YOUR GOAL: Reproduce exactly, from the data that follows, the line with "## Around Ile16 and Phe20", the line with "Solution: They do;", and every line that lies between them.

[EXCERPTED DATA — start]

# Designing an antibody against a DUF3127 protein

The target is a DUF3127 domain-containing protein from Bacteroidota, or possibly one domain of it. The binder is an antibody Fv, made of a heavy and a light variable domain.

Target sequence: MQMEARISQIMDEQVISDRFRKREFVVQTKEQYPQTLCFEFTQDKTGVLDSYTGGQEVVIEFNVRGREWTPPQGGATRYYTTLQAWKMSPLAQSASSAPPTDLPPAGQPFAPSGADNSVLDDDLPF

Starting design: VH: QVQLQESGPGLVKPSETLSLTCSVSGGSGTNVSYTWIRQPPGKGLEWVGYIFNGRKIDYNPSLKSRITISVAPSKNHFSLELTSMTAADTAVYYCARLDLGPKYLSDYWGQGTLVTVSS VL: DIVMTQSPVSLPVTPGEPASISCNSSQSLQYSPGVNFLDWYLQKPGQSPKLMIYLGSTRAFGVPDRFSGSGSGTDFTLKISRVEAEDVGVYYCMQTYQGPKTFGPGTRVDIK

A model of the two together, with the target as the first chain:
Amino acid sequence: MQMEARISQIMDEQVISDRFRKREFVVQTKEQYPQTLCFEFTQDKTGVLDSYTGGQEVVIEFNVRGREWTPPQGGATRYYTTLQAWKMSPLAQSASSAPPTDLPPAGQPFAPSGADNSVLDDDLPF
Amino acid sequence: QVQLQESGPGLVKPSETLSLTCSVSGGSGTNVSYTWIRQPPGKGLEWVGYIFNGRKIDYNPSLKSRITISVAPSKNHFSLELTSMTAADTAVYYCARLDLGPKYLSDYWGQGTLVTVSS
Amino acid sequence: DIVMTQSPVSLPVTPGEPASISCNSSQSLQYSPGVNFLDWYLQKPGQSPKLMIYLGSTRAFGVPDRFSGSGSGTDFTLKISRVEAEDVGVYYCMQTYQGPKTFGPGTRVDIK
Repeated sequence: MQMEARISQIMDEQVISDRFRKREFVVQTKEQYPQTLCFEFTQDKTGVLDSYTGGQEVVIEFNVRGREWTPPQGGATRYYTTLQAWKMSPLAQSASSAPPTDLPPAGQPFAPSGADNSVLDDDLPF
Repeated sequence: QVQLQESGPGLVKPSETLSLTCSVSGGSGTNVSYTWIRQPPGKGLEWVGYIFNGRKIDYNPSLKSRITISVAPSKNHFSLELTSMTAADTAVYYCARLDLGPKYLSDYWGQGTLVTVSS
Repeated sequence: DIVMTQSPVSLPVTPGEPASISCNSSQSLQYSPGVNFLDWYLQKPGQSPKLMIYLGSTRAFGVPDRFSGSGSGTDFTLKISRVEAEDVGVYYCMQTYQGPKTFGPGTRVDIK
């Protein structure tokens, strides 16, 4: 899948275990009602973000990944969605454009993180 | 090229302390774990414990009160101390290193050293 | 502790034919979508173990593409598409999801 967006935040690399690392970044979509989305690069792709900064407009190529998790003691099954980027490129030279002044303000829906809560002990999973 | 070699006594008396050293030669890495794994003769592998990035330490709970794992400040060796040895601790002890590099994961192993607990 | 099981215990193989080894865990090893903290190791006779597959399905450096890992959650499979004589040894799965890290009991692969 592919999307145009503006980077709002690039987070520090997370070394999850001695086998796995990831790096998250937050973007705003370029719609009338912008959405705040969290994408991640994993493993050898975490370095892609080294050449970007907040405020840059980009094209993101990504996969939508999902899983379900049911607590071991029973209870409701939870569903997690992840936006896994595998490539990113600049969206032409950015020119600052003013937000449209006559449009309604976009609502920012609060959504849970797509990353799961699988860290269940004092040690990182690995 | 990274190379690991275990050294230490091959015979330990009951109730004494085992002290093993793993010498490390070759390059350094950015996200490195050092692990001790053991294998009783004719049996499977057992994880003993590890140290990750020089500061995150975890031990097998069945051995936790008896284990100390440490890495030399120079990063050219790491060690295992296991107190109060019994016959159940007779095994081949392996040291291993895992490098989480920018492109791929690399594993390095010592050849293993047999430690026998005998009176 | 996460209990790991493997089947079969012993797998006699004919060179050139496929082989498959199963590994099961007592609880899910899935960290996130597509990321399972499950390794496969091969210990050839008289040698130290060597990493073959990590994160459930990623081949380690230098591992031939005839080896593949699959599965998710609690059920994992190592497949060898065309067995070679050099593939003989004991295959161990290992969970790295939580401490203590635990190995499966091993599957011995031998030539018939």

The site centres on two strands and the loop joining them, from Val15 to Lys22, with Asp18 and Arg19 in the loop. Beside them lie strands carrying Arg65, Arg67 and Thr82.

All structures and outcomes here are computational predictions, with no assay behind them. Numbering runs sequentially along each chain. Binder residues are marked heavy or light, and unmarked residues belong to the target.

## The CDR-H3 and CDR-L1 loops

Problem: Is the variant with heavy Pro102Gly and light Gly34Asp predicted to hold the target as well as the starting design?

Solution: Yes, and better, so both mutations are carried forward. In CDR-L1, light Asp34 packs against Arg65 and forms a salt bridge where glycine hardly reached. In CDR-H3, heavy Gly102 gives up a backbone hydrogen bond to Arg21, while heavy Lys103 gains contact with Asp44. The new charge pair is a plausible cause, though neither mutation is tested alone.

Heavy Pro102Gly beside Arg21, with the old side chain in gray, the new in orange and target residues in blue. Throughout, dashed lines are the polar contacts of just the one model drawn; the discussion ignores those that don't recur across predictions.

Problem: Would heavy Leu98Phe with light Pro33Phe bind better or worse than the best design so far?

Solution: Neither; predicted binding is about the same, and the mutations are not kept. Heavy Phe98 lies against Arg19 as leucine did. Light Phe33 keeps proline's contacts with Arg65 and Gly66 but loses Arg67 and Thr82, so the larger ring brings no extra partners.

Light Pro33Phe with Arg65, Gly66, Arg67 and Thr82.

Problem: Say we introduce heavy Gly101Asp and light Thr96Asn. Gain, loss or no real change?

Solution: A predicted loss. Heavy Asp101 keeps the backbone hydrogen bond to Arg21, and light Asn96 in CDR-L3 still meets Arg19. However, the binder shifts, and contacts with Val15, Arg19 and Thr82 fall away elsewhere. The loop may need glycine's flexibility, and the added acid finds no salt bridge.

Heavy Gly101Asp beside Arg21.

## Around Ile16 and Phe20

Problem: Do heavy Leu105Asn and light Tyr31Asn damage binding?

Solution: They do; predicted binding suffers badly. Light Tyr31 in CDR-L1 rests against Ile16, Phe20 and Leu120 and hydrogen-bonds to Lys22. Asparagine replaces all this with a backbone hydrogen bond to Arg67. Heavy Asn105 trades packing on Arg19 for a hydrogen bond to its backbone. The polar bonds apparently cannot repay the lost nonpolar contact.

[EXCERPTED DATA — finish]
[EXCERPTED DATA — start]

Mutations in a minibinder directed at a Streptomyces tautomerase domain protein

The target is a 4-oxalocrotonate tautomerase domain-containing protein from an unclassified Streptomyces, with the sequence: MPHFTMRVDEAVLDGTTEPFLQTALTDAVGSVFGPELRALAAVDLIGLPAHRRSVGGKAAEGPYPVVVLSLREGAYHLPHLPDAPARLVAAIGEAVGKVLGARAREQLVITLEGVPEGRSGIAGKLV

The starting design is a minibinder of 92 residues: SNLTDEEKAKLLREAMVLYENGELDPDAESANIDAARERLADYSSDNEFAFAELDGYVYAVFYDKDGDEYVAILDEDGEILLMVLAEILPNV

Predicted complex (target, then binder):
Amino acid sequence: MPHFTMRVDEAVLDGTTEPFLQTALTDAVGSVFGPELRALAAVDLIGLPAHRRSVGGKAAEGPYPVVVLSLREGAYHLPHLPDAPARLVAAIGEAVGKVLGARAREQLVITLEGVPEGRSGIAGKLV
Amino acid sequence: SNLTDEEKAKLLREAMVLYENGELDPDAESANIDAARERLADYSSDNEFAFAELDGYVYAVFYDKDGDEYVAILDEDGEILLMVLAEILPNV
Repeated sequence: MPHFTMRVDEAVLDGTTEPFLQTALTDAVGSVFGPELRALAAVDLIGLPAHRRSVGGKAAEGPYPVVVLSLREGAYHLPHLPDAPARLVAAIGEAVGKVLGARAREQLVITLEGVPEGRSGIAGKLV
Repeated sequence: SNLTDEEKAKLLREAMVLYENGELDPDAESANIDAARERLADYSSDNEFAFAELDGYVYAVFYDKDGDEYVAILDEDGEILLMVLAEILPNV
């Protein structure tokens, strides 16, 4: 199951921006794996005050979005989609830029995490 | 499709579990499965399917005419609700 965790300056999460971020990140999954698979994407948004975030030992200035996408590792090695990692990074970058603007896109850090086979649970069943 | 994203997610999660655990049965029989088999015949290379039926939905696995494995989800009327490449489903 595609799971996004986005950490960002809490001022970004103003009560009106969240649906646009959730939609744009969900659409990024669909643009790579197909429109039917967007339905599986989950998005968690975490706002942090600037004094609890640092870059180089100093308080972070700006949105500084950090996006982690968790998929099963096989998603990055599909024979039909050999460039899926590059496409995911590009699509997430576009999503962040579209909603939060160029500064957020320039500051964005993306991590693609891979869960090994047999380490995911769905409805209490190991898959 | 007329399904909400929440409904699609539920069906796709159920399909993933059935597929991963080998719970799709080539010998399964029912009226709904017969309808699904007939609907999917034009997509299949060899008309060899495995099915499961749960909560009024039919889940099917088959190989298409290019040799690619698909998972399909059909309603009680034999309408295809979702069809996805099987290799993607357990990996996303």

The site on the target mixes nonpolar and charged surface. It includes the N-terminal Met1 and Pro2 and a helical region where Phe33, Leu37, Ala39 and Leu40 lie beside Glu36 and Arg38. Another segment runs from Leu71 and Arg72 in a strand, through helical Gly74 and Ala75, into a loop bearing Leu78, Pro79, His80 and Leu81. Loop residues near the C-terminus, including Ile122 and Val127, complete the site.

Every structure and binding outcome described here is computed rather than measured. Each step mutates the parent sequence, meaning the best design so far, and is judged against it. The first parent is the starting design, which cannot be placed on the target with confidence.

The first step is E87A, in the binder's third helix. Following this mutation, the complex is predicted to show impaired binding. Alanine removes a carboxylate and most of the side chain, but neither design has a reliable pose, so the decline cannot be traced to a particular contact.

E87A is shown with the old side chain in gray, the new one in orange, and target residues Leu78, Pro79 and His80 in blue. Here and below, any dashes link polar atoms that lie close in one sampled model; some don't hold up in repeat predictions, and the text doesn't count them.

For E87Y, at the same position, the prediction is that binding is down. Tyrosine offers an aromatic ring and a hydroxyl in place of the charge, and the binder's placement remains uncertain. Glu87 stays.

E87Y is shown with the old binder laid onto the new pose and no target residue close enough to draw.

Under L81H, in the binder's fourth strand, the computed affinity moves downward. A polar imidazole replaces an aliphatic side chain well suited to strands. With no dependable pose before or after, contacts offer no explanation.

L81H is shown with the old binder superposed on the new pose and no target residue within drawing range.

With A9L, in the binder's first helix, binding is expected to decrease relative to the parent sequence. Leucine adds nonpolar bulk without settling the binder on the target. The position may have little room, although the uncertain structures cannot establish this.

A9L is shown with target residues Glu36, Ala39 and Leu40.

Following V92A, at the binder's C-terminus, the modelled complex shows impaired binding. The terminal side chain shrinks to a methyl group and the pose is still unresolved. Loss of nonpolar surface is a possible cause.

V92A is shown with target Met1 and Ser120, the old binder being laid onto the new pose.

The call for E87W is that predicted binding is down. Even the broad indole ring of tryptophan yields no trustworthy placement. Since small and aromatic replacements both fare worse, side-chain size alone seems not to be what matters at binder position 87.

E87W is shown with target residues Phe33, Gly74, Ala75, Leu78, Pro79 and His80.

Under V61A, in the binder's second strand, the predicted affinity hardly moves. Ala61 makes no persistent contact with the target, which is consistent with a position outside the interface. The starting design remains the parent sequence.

[EXCERPTED DATA — finish]

EXERCISE ANSWER:
## Around Ile16 and Phe20

Problem: Do heavy Leu105Asn and light Tyr31Asn damage binding?

Solution: They do; predicted binding suffers badly. Light Tyr31 in CDR-L1 rests against Ile16, Phe20 and Leu120 and hydrogen-bonds to Lys22. Asparagine replaces all this with a backbone hydrogen bond to Arg67. Heavy Asn105 trades packing on Arg19 for a hydrogen bond to its backbone. The polar bonds apparently cannot repay the lost nonpolar contact.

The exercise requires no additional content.